Başbakan'dan 'Hüzün Yüzyılı'na gönderme...
24 Nisan 2014 Yeni Şafak Gazetesi
Siyasi iletişim adına Başbakan aynı gün üç değişik gündemde üç şaşırtma harekâtına imza attı:Birincisi: Tarihi açıdan büyük önem taşıyan yaklaşım, '1915 olaylarına ilişkin açıklama'dır. Bu açıklama ile bölgedeki barış, dostluk ve istikrar adına ne kadar önemli bir adım atılmış olduğu zaman içinde daha iyi anlaşılacaktır. 'Ecnebi' aydınlarımız, omu- rilikten muhalifler ve melanet cephesi ve de Diaspora'nın bir kısmı Başbakan'ın son derece derinlikli ve duygusal sözlerini 'yetersiz' falan bulabilirler.

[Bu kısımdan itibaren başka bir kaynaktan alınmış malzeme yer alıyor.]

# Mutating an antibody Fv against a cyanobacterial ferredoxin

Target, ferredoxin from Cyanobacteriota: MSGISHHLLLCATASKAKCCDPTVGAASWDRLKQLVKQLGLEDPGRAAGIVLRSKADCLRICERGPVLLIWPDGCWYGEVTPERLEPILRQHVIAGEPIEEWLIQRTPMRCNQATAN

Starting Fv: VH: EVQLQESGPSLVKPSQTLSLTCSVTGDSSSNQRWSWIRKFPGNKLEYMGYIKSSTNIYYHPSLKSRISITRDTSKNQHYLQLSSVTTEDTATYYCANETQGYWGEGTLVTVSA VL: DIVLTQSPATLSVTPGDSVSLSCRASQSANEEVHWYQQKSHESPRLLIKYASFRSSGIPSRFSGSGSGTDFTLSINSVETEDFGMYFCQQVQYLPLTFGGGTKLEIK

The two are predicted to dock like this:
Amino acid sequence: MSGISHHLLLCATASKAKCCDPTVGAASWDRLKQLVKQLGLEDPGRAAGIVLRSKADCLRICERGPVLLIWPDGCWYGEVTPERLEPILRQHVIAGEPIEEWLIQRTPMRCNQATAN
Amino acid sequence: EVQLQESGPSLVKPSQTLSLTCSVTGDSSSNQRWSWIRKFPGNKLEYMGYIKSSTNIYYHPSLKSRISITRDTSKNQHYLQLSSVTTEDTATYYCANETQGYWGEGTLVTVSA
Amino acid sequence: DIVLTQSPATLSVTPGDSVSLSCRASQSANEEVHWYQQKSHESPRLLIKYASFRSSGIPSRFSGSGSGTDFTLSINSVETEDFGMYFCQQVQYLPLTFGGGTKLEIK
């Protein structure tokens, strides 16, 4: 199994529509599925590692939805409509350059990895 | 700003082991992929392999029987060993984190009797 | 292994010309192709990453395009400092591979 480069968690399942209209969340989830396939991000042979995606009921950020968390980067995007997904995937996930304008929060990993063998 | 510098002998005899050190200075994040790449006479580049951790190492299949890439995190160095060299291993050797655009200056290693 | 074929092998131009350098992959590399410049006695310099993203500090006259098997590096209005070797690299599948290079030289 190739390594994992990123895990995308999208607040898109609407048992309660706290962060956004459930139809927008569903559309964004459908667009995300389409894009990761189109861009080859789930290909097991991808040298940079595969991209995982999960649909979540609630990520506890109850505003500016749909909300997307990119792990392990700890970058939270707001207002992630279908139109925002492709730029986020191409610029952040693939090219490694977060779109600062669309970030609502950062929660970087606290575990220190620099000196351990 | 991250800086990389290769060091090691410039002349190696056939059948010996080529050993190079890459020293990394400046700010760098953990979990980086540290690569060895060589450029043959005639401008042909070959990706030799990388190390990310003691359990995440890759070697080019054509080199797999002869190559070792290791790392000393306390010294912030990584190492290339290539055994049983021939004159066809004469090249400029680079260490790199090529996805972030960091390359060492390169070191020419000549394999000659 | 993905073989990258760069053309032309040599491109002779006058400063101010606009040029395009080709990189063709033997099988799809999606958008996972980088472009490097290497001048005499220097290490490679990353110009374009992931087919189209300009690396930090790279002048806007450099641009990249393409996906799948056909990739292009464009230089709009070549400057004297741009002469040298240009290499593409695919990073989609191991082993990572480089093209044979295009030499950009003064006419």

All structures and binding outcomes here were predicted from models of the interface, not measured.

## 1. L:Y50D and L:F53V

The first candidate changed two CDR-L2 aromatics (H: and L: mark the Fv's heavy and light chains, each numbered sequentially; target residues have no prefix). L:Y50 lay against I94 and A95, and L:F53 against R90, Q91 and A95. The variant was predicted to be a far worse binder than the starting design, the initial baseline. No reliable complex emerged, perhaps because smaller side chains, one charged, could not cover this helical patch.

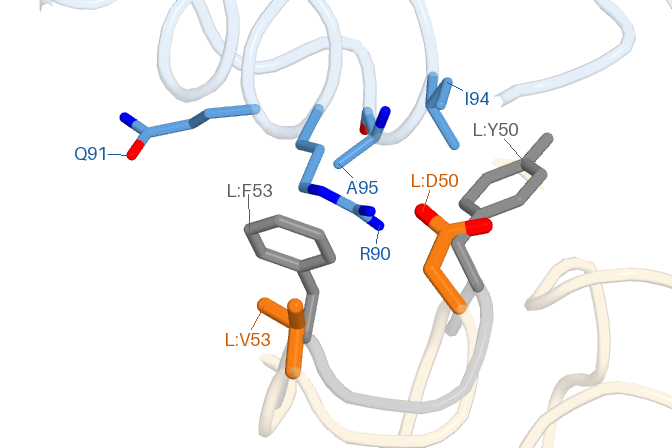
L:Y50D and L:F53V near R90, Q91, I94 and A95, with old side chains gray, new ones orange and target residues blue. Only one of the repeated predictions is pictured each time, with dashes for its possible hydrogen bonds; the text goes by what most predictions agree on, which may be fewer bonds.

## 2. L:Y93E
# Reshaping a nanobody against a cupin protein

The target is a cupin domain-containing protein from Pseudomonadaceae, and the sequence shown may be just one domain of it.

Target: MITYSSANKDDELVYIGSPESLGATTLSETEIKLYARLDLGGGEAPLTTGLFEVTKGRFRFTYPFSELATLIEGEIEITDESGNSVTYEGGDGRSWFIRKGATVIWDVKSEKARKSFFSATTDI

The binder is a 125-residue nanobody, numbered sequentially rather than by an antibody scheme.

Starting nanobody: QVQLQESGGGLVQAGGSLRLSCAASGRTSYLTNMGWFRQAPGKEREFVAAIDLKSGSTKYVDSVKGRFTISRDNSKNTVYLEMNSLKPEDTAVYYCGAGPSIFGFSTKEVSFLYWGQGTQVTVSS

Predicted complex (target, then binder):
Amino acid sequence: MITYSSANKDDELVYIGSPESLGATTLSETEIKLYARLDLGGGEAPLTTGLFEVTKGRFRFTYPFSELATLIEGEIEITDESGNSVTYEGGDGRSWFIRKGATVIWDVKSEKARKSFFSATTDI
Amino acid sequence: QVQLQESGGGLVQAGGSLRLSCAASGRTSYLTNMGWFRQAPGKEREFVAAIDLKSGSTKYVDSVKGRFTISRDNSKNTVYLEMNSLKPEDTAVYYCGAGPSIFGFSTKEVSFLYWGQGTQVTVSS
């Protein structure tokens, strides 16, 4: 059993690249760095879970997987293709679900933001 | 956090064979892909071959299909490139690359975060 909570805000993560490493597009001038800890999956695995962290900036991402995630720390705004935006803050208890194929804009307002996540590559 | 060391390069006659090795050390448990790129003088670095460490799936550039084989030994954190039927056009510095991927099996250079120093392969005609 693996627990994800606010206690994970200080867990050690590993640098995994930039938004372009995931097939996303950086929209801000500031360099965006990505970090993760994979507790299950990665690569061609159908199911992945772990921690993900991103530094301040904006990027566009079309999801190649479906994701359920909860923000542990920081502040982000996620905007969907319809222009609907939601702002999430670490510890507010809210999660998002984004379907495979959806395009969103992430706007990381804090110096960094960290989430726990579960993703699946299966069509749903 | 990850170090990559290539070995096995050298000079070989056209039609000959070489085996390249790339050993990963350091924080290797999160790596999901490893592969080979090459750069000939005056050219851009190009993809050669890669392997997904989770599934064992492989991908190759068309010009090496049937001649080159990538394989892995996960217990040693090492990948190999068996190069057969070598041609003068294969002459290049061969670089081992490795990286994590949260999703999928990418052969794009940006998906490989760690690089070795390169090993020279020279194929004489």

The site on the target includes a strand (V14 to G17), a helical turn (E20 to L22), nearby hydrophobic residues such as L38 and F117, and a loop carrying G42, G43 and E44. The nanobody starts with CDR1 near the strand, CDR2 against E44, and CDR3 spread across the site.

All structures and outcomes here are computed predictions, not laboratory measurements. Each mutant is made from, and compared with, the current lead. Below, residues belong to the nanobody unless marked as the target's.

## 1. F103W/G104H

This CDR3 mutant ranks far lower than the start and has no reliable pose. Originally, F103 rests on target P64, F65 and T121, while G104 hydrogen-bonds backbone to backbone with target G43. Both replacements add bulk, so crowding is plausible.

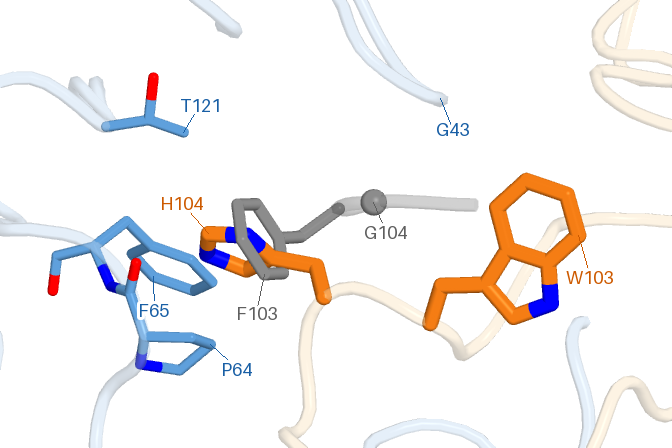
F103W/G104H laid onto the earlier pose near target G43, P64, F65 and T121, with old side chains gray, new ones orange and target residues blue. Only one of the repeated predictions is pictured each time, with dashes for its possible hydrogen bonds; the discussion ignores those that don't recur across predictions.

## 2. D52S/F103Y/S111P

Önemli değil. Tarihe çok ciddi bir kayıt düşülmüştür bir kere. Açıklamanın içeriğindeki tek tek çok önemli unsurlar kadar, belki de onlardan da öte 'ses tonu' (tone of voice) hedeflenen ve gerçeklere yakın olduğuna inanılan algılamayı belki tamama erdirmeyecek ancak mutlaka tetikleyecektir...
Hard Power (sert güç)-Soft Power (yumuşak güç) meselesini burada sık sık dile getirdik. Günümüzün en belirleyici kamu diplomasisi aracı Smart Power (Akıllı Güç) yaklaşımı ile nasıl bir siyasi iletişim aksiyonu alınabileceğine vurgu yapmaya çalıştık. İşte bu açıklama, tipik bir 'Smart Power' atağıdır.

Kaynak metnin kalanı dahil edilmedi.